The action was tubular-pneumatic and there were nine pistons and balanced pedals to the Swell and Great Clarinet.

The specification had been drawn up by Mr. J H Lister in collaboration with the builders. Included were a variety of beautifully contrasted quiet tonal colours including an 8-foot hohl flute, stopped diapason and 4-foot harmonic flute on the Great, and the Swell had a 4-foot flute and hohl flute in addition to the viol d' orchestre and voix celestes.

In all the organ cost £540, approx. £25 per speaking stop!

When the Silver Street church closed, the organ was rebuilt for the new church of the Holy Cross and opened by Dr. Slater, the cathedral organist, in September 1941.

The actions were electrified up to a large number of change-over machines, from which complex tubing runs stretch to the soundboards, unit chests and bass chests. A detached console was added.

Unfortunately, the organ had to be crammed into a small chamber on the north side of the chancel, behind arches laced with latticework. Because the Great Division was installed at the rear of the chamber behind rows of bass pipes, there exists an imbalance with the Swell Division. The Great Division is not as loud as the Swell, necessitating unusual coupling of Swell stops to bolster the deficiency. Otherwise the Great will be too soft for accompanying the congregation and the Swell too loud for accompanying the choir.

However, the excellent acoustic in the church also compensates for this problem and when working well the sound emanating from the instrument ranges from ethereal to magnificent!

The soundboards are in a terrible state through overheating and many of the drawstop sliders have either been locked in the On position or working very slowly. This is due to changes in temperature and humidity acting on splits in the soundboard tables.
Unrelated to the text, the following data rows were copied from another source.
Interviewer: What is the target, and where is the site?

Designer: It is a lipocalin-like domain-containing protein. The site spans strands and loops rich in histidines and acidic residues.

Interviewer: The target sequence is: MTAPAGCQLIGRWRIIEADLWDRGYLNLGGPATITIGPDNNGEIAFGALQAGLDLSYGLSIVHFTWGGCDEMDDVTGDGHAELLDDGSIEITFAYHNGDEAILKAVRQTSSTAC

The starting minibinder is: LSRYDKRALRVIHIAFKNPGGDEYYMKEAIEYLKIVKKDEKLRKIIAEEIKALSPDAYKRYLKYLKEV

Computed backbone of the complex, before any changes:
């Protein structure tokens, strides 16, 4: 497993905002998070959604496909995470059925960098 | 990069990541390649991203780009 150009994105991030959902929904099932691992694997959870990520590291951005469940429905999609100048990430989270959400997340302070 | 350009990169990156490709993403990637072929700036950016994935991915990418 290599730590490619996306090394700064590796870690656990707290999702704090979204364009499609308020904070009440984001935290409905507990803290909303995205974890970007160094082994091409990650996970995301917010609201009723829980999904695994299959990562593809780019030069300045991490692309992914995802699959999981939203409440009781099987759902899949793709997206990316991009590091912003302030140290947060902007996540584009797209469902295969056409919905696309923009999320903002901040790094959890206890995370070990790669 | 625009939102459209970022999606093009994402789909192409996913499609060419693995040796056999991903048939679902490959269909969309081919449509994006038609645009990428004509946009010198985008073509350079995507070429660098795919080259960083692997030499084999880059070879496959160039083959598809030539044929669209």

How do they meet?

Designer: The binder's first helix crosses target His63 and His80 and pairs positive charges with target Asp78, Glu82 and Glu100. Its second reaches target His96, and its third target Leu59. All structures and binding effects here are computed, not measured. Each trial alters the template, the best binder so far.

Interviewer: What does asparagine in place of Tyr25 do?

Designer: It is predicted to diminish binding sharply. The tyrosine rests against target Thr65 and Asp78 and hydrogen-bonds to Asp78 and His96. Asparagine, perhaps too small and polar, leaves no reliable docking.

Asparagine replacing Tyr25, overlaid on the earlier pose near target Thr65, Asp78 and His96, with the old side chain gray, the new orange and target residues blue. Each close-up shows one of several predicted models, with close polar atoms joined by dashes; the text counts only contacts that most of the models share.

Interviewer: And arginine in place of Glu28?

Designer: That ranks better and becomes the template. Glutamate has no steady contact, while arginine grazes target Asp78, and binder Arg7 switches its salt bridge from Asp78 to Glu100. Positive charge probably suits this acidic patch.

For various reasons a major restoration has not been elected. Instead, it has been decided to remove pipes, lift upper boards, glue and secure the splits in tables; then to have sliders planed over and re-scored, and bearing surfaces re-graphited for ease of movement. This has been successfully done on the Fifteenth and Stopped Diapason of the Great Division by Julian Paul and Son and now needs to be extended with particular reference to the Swell organ. Fund-raising is on-going in hopes of stabilising the organ for the next decade to come.